--- Records to use Enclosed Below ---

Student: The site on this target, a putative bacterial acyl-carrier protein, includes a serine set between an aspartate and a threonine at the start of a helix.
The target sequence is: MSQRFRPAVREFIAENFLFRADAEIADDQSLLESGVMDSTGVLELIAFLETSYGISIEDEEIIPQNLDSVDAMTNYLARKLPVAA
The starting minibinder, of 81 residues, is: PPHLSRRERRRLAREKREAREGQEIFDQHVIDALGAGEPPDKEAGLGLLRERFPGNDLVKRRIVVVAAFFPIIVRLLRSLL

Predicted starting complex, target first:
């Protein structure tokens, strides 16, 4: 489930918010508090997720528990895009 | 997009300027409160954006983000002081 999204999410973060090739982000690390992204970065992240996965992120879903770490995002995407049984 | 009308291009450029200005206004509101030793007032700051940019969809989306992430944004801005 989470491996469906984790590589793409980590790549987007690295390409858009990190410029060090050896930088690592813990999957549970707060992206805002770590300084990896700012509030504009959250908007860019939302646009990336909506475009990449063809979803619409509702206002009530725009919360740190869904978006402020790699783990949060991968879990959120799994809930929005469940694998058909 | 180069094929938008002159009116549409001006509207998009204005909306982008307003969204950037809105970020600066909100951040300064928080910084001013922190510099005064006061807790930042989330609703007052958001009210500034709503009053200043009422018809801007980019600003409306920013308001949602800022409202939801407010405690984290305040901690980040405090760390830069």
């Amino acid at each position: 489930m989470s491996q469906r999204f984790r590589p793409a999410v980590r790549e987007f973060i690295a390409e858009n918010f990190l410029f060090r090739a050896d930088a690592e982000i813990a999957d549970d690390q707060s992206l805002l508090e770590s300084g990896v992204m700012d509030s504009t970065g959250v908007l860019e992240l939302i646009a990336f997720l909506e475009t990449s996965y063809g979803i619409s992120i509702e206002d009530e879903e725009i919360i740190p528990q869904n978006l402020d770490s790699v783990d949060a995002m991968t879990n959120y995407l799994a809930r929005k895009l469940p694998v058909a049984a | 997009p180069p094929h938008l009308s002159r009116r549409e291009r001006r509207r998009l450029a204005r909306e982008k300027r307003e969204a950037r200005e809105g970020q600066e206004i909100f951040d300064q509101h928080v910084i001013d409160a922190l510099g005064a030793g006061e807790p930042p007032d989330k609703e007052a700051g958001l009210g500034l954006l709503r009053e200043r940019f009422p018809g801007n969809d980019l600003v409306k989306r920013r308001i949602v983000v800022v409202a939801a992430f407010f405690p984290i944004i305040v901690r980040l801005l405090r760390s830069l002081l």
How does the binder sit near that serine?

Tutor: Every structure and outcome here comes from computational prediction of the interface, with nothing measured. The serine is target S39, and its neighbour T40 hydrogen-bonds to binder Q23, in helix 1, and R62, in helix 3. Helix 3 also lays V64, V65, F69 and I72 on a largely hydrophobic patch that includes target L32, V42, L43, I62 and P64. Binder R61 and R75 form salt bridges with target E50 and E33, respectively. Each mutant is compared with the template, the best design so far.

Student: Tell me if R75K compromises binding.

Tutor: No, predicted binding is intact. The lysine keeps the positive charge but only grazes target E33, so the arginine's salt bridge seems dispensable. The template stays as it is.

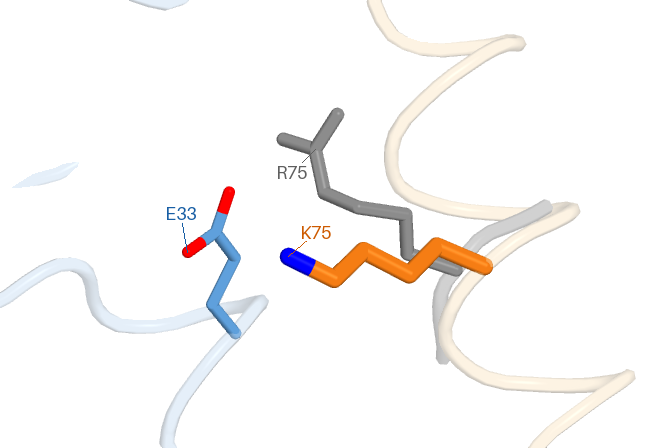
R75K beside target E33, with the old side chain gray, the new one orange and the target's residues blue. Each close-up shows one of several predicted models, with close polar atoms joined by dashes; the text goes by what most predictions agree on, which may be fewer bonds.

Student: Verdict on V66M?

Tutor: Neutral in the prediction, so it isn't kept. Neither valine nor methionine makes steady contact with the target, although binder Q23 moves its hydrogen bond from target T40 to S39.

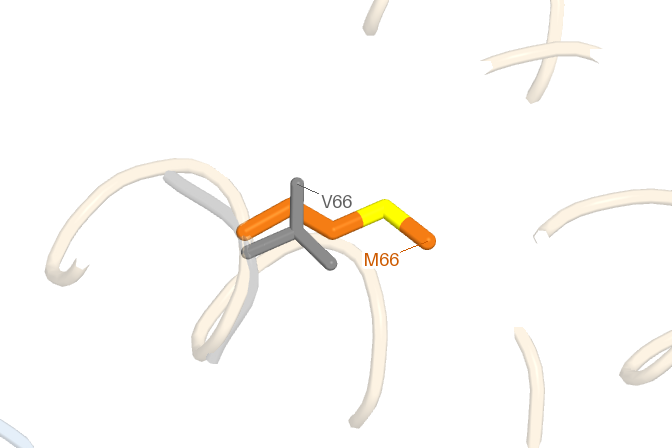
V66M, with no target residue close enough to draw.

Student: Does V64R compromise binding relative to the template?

--- End of Enclosed Records to use ---
--- Records to use Enclosed Below ---

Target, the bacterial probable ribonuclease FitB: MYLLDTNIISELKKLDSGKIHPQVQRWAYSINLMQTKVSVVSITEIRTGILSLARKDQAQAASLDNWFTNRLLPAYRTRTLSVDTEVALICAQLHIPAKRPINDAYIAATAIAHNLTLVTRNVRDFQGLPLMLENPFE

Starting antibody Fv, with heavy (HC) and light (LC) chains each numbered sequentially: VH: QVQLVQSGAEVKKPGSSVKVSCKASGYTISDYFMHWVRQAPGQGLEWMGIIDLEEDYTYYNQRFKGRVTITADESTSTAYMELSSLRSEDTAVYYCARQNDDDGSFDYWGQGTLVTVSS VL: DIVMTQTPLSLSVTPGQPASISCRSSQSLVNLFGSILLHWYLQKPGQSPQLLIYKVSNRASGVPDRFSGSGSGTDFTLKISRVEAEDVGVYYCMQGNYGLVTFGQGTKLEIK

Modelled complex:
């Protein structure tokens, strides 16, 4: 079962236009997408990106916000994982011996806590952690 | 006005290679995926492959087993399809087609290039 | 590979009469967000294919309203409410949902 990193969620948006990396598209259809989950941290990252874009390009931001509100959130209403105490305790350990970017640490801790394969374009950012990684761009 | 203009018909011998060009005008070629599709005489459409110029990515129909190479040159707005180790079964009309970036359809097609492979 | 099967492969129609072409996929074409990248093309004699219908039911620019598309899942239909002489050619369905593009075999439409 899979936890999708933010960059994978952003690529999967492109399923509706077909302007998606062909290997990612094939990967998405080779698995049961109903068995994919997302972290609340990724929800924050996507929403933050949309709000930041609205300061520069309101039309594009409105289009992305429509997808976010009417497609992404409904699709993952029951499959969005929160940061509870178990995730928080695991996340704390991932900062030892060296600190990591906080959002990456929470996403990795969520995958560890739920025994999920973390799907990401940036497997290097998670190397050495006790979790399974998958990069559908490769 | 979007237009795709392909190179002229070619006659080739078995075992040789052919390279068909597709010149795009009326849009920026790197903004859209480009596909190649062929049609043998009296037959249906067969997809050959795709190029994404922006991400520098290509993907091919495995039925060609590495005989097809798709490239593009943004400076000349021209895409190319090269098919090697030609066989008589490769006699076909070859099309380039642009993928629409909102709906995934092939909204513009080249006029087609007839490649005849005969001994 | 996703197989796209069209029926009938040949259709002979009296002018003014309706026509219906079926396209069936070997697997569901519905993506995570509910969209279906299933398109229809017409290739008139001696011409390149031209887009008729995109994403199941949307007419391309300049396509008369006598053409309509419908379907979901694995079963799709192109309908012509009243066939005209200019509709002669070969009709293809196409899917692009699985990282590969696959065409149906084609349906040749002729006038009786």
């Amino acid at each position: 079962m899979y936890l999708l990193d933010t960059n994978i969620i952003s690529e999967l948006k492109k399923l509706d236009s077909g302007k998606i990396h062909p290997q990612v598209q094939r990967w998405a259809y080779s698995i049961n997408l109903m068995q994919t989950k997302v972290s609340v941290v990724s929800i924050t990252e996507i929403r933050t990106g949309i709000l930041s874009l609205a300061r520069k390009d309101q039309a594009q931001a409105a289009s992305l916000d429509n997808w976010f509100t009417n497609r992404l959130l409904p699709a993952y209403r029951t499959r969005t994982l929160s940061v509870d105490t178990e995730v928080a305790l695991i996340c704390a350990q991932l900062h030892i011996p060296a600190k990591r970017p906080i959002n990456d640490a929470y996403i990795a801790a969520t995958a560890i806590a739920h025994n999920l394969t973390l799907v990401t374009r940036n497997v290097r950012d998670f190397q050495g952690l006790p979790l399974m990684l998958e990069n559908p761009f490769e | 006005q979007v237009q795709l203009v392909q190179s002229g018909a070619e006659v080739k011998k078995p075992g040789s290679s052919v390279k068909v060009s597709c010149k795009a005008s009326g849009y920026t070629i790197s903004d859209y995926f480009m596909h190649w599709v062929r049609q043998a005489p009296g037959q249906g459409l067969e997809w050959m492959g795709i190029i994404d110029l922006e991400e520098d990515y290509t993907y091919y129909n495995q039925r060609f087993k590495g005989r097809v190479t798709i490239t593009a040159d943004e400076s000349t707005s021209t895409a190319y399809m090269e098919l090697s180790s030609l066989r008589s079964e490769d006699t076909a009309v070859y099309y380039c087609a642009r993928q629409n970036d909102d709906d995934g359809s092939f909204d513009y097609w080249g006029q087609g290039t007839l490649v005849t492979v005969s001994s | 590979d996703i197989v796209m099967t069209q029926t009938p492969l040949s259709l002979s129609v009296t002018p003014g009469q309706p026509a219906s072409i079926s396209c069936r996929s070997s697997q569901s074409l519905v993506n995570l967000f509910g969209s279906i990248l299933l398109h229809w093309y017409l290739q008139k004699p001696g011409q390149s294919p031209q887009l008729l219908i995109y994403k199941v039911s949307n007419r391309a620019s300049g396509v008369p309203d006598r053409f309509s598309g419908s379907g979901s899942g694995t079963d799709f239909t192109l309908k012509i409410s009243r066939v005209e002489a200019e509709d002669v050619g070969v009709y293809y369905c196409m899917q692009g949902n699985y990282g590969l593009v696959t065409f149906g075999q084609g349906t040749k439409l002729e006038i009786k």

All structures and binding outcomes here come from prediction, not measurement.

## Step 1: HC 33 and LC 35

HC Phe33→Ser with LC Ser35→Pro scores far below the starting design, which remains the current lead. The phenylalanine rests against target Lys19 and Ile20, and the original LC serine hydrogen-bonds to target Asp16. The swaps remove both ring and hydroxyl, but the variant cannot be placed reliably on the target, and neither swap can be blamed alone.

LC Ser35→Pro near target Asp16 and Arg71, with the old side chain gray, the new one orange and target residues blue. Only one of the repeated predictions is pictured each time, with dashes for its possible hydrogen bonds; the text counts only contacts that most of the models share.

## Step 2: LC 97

--- End of Enclosed Records to use ---
--- Records to use Enclosed Below ---

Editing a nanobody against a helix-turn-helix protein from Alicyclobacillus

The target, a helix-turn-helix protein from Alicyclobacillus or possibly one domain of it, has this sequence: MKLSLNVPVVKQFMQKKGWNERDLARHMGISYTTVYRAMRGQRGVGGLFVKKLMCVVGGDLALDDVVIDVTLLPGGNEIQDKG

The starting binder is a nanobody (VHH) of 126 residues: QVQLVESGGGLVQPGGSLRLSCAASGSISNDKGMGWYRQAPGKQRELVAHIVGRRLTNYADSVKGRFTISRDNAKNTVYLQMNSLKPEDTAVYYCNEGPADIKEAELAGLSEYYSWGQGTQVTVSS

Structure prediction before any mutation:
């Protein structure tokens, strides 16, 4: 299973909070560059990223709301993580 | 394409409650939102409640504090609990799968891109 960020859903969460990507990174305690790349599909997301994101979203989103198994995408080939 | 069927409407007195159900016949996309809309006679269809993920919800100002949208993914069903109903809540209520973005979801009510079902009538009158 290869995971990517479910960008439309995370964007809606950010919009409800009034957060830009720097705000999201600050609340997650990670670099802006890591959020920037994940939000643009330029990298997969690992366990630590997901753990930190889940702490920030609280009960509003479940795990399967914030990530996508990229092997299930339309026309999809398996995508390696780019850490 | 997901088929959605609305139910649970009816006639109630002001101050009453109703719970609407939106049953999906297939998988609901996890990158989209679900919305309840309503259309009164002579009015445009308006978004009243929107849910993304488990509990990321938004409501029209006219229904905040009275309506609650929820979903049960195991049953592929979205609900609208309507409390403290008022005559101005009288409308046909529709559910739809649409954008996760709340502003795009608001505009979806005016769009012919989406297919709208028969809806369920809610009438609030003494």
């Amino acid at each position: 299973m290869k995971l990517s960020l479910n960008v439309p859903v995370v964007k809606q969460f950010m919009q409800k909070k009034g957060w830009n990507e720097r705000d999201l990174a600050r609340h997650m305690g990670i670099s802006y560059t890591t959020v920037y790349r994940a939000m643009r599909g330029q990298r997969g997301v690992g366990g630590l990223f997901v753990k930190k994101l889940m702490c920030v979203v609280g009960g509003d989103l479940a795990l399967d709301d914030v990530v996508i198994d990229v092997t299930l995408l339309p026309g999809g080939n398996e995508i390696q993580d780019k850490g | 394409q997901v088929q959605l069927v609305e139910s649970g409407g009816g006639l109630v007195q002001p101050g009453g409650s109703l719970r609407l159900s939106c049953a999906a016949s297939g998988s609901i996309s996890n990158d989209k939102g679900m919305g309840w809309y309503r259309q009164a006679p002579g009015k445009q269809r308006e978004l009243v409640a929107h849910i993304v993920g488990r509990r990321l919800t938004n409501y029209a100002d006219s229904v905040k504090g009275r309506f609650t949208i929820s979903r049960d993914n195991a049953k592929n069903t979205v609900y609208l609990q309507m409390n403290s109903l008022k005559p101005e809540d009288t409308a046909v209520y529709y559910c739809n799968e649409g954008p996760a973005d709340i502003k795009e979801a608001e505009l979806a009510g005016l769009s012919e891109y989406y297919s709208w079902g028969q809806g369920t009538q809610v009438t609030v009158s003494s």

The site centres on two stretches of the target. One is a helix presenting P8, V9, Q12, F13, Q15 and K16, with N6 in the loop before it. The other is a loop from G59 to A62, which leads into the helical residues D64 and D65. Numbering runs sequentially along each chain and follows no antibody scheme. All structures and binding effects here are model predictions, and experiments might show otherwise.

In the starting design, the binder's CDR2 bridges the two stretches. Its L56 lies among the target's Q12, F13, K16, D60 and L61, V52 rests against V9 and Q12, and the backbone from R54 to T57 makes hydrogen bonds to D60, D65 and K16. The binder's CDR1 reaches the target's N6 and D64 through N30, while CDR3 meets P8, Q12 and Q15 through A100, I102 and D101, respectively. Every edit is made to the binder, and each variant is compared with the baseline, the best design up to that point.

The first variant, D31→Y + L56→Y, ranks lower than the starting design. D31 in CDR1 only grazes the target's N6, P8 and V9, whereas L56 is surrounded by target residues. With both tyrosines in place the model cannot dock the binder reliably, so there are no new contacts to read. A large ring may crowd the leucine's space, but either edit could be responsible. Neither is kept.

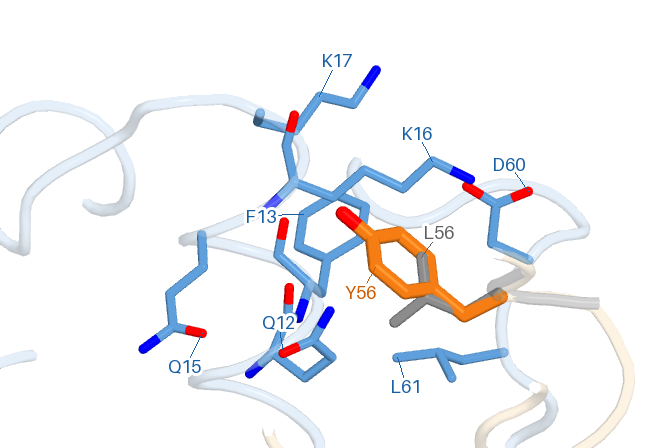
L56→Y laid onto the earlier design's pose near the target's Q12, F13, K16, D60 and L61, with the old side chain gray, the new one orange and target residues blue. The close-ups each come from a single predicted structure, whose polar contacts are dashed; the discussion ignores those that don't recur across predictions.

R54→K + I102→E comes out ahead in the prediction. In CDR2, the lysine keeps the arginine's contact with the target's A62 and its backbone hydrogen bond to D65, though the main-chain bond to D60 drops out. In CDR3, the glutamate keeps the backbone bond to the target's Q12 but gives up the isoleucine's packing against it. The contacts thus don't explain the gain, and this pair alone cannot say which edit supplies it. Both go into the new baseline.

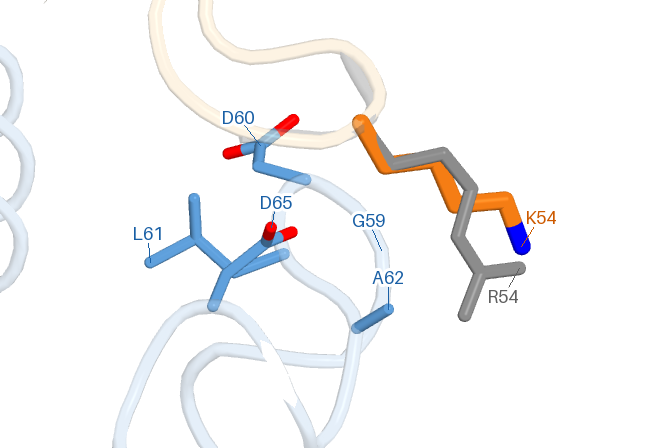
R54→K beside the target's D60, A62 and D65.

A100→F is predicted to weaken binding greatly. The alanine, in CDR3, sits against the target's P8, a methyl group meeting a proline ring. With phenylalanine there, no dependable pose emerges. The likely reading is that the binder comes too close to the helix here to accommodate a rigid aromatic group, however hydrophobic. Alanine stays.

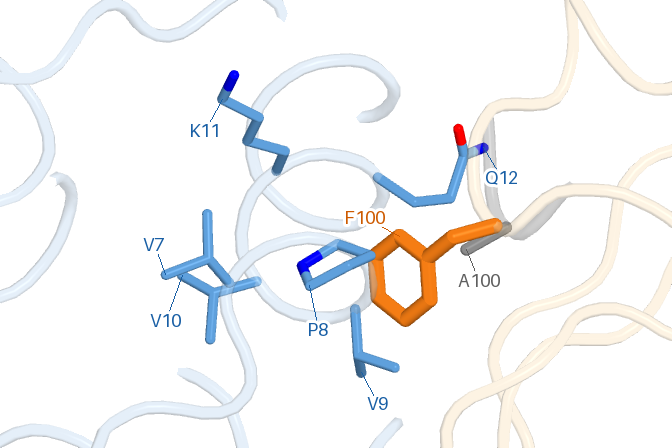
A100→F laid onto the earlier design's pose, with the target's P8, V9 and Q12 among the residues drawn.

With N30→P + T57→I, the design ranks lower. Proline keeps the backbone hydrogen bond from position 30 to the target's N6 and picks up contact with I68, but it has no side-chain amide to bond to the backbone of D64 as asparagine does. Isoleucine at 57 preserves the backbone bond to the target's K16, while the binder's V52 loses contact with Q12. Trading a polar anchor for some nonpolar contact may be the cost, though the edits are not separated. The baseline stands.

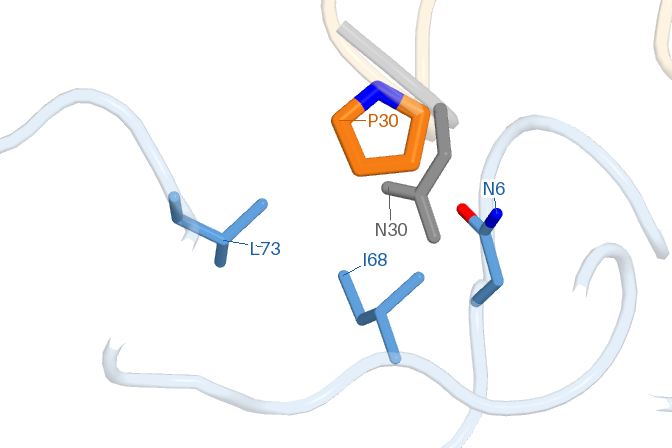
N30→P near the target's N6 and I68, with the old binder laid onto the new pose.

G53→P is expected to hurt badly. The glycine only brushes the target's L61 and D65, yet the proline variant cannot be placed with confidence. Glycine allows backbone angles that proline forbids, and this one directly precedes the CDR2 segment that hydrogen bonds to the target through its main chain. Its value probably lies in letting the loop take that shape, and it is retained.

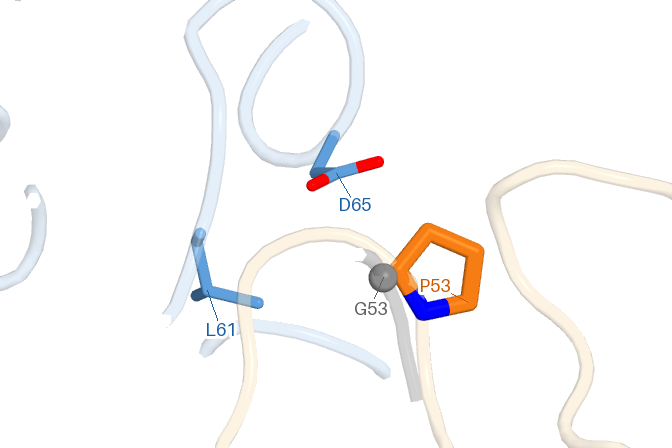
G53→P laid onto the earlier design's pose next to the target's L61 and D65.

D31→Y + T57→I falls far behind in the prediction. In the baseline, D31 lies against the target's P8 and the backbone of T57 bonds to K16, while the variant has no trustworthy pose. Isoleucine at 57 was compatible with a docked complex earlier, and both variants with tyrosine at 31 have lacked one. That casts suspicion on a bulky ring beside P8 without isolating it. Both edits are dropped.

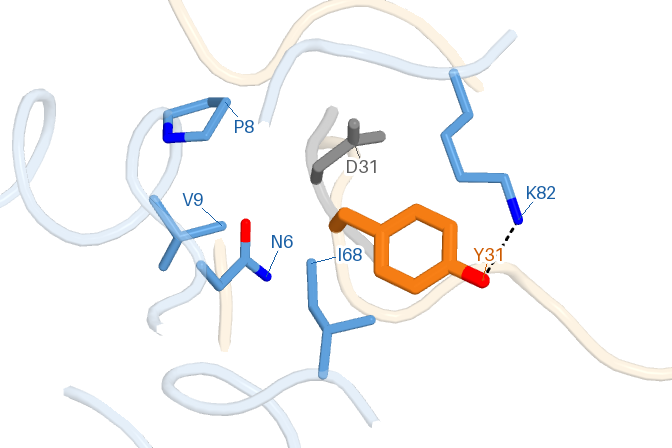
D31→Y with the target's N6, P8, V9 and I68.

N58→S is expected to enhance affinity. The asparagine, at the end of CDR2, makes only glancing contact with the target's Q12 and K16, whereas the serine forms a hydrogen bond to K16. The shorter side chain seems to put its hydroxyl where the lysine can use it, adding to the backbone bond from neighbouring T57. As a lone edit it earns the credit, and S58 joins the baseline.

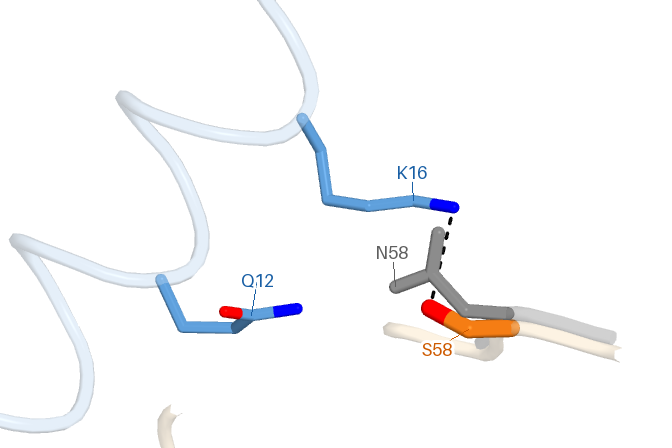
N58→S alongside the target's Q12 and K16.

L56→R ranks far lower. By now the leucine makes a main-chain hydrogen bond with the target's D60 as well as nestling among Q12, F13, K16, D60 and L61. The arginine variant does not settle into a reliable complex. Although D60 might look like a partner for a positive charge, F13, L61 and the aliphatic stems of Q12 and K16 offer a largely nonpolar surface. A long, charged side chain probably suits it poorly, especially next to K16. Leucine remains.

--- End of Enclosed Records to use ---

The problem: I need every line of the data that has the word "turn"; please list them.

Answer to this exercise:
Editing a nanobody against a helix-turn-helix protein from Alicyclobacillus
The target, a helix-turn-helix protein from Alicyclobacillus or possibly one domain of it, has this sequence: MKLSLNVPVVKQFMQKKGWNERDLARHMGISYTTVYRAMRGQRGVGGLFVKKLMCVVGGDLALDDVVIDVTLLPGGNEIQDKG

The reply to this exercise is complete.